Corticosteroid Injections

Corticosteroid injection is very effective for providing short-term pain relief in the early stages of GT.It however is not effective in the long-term and leads to high recurrence rates.GT is seen to be a degenerative condition rather than an inflammatory condition and the short-term analgesia of corticosteroids is most likely due to its interaction with neurotransmitters and local neuropeptides. Corticosteroids may also carry the negative effect of down-regulation of collagen production by fibroblasts, impacting the tendon’s ability to respond appropriately to load.

Tenocyte Injections

A pilot study released in 2017 found that autologous tenocyte injection was safe and effective for managing pain in chronic gluteal tendinopathy that had not responded to other conservative treatments. There were no persistent complications and improvement in clinical scores was still noted at 24 months post-intervention.

Surgical Intervention

Surgery is considered in patients with persistent pain and who have failed conservative treatment and when MRI and clinical findings are consistent with a tendon tear. A retrospective study by Davies et al. (2013) revealed that in most cases, substantial improvement in abductor tendon strength and clinical performance occurred with gluteal tendon repair.

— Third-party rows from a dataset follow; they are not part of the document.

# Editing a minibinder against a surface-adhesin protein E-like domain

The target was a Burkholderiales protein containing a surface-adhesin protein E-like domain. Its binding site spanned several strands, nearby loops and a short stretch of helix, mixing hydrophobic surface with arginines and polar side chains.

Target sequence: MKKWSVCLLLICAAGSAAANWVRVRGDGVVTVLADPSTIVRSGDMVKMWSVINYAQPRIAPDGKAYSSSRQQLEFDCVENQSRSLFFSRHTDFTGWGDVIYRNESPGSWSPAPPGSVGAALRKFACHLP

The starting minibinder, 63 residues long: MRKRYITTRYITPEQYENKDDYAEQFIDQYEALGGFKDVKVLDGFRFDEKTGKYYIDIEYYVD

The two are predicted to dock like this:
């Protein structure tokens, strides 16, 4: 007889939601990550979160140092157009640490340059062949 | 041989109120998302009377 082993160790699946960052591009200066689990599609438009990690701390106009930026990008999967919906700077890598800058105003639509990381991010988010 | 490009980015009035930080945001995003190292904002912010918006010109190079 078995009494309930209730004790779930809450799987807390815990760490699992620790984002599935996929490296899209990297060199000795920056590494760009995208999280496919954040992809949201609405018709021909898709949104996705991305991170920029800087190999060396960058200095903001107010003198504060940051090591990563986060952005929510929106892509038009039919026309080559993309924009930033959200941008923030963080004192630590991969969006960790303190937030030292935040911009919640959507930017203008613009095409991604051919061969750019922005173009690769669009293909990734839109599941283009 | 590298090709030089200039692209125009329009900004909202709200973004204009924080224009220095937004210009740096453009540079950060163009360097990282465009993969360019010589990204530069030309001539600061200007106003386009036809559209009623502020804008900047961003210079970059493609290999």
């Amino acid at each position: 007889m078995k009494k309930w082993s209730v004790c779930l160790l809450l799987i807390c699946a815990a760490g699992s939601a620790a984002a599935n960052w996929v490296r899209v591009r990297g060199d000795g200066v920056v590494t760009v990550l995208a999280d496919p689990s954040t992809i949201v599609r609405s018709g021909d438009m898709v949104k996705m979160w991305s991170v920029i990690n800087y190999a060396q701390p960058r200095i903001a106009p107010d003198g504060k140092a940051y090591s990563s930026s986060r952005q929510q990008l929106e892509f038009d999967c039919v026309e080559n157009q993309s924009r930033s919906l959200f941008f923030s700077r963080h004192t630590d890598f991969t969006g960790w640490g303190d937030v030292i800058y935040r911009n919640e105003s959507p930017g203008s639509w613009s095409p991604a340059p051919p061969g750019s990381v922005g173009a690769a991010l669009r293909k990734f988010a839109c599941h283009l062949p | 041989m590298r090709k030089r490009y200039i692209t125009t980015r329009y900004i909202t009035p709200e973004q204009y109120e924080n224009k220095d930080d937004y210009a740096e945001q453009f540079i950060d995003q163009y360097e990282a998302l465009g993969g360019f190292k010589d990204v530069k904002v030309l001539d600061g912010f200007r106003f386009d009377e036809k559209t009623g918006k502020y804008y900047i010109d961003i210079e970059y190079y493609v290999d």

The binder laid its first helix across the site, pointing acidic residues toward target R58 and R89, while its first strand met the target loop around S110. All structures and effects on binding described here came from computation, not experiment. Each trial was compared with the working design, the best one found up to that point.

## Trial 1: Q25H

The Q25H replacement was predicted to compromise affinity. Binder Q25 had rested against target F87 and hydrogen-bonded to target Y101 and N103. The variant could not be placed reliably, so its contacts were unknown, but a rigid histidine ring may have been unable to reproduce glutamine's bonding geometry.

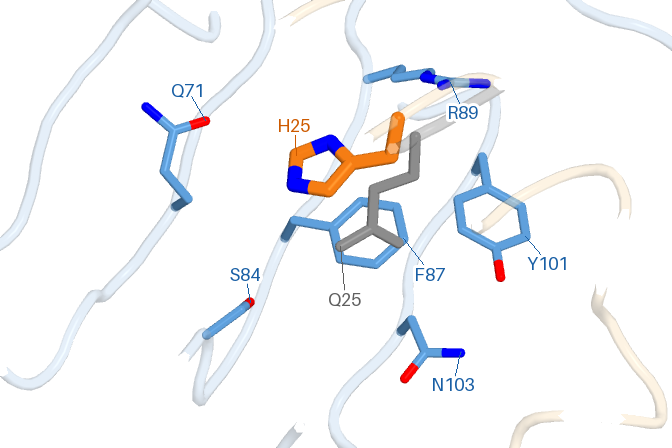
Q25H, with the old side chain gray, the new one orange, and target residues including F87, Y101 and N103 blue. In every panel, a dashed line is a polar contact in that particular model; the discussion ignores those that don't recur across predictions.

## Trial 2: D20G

A study published in 2016 found that a double-row endoscopic technique allowed the surgeon to visualize, debride and repair the tendon effectively. There have also been cases where a GMax tendon transfer has been done to manage the tear. A very recent study (2019) found that reinforcing the repair with an allograft increased the structural strength of the repaired tendon, preventing suture pullout. The authors also reported that this approach allowed for better graft compression to the bone, potentially allowing for an increased healing rate. While open repairs are used for large tendon tears and tears where the tendon has retracted, endoscopic repairs are preferred as they are less invasive and allow for rehabilitation to begin sooner. When there is no tendon tear and conservative management has failed, endoscopic arthroscopic bursectomy together with an ITB release as been shown to be effective by Mitchell et al. (2016).